2021 is off to a bewildering start. While the world is mostly focused on what’s going on in Washington, the stock market has also been charting its own tortuous course. Stocks tend to be forward-looking, but it’s always interesting when there seems to be a major disconnect between what happens in the financial markets and the rest of the reality.
One notable development so far has been the explosive rise of fuel cell stocks. That’s not to say hydrogen fuel cell companies were left in the cold last year. However, we’re in the midst of a massive surge in investments in this industry.
The surge was sparked by Plug Power (PLUG). The company announced that SK Group out of Korea would be taking a $1.5 billion stake. At $15 billion in market cap, that’s a huge deal for the de facto leader in the fuel cell space.
PLUG was up over 30% on the news, but it carried several others in the industry higher. Bloom Energy (BE) jumped 10% the same day and FuelCell Energy (FCEL) over 20%. Investors are certainly taking the PLUG deal as a boon for the industry as a whole.
But should investors be aggressive in buying fuel cell stocks? Let’s look at the pros and cons.

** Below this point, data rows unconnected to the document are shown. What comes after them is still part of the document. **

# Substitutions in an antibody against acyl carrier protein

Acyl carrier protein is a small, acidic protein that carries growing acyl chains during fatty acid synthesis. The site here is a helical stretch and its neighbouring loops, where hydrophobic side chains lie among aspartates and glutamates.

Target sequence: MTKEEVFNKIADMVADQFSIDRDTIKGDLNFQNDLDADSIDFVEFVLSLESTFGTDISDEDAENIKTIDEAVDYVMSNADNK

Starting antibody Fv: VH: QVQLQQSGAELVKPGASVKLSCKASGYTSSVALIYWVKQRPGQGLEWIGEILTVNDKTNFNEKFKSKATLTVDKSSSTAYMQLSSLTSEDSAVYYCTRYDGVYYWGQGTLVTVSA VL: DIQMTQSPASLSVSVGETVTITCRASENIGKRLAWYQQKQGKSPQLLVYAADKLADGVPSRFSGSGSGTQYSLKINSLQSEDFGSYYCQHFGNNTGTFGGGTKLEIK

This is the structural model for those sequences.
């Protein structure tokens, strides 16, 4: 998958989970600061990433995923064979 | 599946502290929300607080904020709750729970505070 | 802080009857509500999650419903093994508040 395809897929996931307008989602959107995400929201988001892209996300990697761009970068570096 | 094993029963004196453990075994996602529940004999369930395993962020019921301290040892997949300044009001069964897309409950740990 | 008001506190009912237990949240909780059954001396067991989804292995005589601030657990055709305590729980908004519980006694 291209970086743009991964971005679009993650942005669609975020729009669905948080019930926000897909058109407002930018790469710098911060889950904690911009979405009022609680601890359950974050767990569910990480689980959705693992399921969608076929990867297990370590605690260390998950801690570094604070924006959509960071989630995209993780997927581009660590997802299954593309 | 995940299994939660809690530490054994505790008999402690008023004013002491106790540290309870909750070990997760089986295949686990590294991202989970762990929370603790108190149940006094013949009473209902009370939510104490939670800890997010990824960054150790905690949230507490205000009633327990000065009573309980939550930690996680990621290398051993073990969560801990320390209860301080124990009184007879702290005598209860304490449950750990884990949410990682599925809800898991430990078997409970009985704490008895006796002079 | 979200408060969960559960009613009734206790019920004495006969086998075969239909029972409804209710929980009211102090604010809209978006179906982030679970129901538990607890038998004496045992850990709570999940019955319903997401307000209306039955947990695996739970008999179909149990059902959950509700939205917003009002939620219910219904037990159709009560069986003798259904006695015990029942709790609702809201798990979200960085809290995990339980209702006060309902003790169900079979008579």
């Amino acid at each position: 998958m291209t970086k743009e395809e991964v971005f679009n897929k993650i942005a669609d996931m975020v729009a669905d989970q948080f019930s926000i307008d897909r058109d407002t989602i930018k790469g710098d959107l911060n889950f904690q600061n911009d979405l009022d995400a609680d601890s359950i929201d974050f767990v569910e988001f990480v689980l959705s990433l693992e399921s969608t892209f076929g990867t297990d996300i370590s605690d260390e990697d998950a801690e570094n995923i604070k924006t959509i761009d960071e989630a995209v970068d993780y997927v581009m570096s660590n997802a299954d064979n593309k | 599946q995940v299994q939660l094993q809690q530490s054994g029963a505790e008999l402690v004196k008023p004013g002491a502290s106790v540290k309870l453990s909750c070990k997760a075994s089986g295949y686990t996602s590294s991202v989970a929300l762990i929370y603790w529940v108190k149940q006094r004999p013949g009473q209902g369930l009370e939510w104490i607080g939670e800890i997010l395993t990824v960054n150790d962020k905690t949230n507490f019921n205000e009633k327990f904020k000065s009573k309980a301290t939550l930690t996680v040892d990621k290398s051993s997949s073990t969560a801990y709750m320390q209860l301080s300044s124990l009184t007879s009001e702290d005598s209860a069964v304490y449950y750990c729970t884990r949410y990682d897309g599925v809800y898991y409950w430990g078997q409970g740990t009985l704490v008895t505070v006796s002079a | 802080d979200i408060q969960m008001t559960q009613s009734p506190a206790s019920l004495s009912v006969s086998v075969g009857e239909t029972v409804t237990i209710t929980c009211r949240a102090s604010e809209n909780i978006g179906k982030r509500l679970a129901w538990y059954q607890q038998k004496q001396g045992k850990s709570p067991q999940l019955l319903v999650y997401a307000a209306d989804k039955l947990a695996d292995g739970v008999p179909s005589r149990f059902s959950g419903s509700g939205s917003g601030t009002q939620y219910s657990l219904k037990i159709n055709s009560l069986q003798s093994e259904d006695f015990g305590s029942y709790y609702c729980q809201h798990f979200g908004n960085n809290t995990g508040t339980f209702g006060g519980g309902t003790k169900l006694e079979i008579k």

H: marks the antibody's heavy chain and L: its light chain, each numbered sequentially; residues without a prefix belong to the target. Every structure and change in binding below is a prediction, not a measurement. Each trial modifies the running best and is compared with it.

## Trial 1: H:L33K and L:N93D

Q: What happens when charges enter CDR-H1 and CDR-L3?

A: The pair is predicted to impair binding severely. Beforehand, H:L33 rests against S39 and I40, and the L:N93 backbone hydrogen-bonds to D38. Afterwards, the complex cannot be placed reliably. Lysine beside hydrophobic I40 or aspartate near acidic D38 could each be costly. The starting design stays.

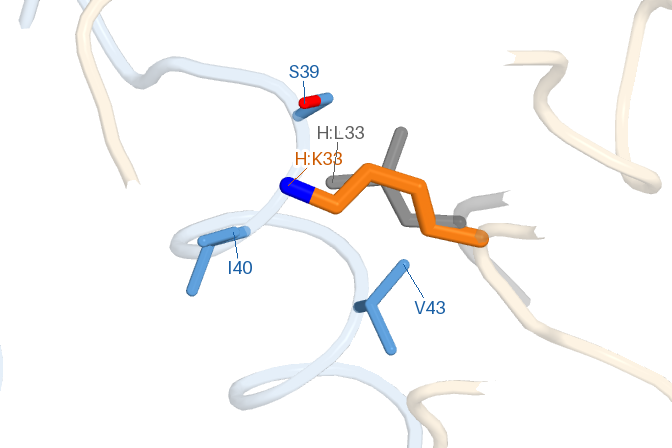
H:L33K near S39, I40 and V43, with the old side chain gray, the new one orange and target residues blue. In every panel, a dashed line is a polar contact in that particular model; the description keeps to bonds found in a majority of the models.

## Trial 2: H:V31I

In the age of climate change concerns, carbon-based emissions are the biggest of those concerns. Hydrogen fuel-cells release water vapor (aka steam), so there’s no carbon involved. What’s more, there is essentially an infinite supply of hydrogen. That is, it’s absolutely a renewable energy source.

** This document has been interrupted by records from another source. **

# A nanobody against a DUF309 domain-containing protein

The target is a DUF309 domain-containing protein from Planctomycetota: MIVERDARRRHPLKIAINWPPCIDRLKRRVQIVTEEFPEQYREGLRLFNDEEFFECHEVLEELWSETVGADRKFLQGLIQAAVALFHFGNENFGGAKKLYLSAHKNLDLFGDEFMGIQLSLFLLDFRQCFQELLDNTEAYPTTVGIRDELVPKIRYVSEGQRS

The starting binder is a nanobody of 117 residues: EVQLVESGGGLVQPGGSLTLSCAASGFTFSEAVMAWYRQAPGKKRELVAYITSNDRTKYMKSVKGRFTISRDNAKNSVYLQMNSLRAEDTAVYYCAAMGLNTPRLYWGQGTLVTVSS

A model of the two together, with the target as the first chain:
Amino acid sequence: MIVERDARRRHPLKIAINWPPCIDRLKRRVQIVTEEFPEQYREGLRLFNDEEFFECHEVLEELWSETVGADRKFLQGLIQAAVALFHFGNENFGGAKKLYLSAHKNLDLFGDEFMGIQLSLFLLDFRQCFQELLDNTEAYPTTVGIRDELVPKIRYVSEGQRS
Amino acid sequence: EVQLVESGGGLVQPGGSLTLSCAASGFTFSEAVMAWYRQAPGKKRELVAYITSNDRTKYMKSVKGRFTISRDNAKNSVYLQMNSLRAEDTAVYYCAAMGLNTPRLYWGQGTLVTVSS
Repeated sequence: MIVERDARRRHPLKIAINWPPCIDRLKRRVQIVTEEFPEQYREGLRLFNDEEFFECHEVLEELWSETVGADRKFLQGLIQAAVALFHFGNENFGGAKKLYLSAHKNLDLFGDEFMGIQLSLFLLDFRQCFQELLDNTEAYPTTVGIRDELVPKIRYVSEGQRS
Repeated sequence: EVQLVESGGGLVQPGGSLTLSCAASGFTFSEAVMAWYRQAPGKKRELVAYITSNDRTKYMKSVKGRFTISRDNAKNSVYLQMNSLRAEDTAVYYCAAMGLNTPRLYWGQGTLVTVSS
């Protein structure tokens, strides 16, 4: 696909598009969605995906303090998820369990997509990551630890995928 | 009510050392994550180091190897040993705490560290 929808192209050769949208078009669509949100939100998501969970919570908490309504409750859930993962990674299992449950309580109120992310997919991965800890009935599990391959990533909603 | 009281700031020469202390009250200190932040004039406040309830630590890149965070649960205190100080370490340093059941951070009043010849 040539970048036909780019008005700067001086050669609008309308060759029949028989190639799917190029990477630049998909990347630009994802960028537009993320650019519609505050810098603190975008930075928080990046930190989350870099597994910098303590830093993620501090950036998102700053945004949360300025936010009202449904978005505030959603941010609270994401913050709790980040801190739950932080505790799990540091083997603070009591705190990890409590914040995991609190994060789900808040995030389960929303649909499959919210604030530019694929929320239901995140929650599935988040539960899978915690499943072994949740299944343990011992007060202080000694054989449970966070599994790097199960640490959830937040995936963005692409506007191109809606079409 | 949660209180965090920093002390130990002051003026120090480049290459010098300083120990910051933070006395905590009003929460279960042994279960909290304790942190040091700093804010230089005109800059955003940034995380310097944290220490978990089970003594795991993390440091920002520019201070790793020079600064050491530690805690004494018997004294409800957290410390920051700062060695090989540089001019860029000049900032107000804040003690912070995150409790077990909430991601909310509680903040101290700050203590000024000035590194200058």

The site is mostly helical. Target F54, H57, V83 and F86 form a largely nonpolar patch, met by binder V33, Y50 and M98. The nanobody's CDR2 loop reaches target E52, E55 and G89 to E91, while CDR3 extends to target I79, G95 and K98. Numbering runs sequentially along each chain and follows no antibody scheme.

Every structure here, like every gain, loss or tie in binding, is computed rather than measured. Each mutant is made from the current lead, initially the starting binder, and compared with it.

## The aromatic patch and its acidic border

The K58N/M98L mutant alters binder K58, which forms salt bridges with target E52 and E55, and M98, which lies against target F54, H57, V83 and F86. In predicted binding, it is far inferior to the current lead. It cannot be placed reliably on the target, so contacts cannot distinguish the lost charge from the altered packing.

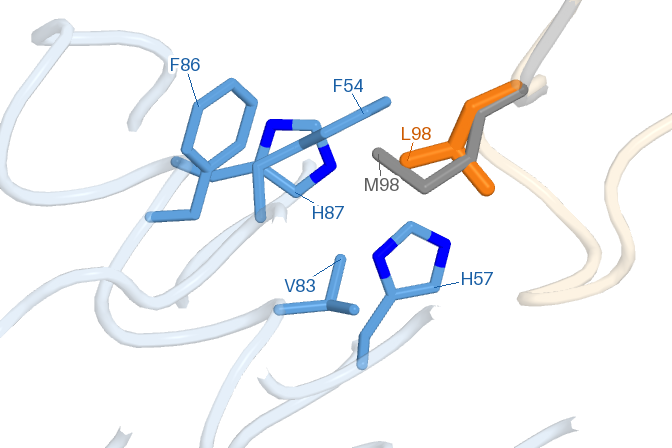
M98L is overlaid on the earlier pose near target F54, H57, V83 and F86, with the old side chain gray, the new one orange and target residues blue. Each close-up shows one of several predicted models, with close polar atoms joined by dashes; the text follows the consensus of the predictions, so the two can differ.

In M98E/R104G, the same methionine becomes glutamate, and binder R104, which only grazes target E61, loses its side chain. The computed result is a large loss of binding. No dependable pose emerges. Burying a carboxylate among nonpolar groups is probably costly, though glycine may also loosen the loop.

On the other side of things, the technology to collect and store hydrogen at a commercial level is still quite expensive. It’s not economically viable at this point and could be years before it becomes so. Who’s to say that by the time commercial fuel cells become achievable, there won’t be other/better means of providing clean fuel?
Of course, there are more pros and cons to fuel cells, but those are the primary arguments from either side. Regardless, it seems that the industry has run ahead of itself. The fuel cell companies don’t expect to be consistently profitable for years, yet their valuations are in the multi-billions.
If you like the idea of investing in a potential game-changing industry like fuel cells but are concerned about the risk, you may want to consider options. For example, on the day PLUG was up over 30%, over 150,000 puts traded on the name.
Puts make money (if you own them) if the stock goes down. Several traders who held the shares may have been protecting their gains by purchasing puts as a hedge.
It’s also possible that some traders were betting on PLUG pulling back after the big spike. In fact, a trader even purchased a block of over 2,500 1-day puts. That is, the puts expired the next day. With the stock at $46, these 45-strike puts were bought for $1.50. If the stock drops back down in the next day, this trade could have a substantial payoff.
The bottom line is using options on fuel cell stocks can be a really smart way to implement your trading strategies, regardless of your industry view.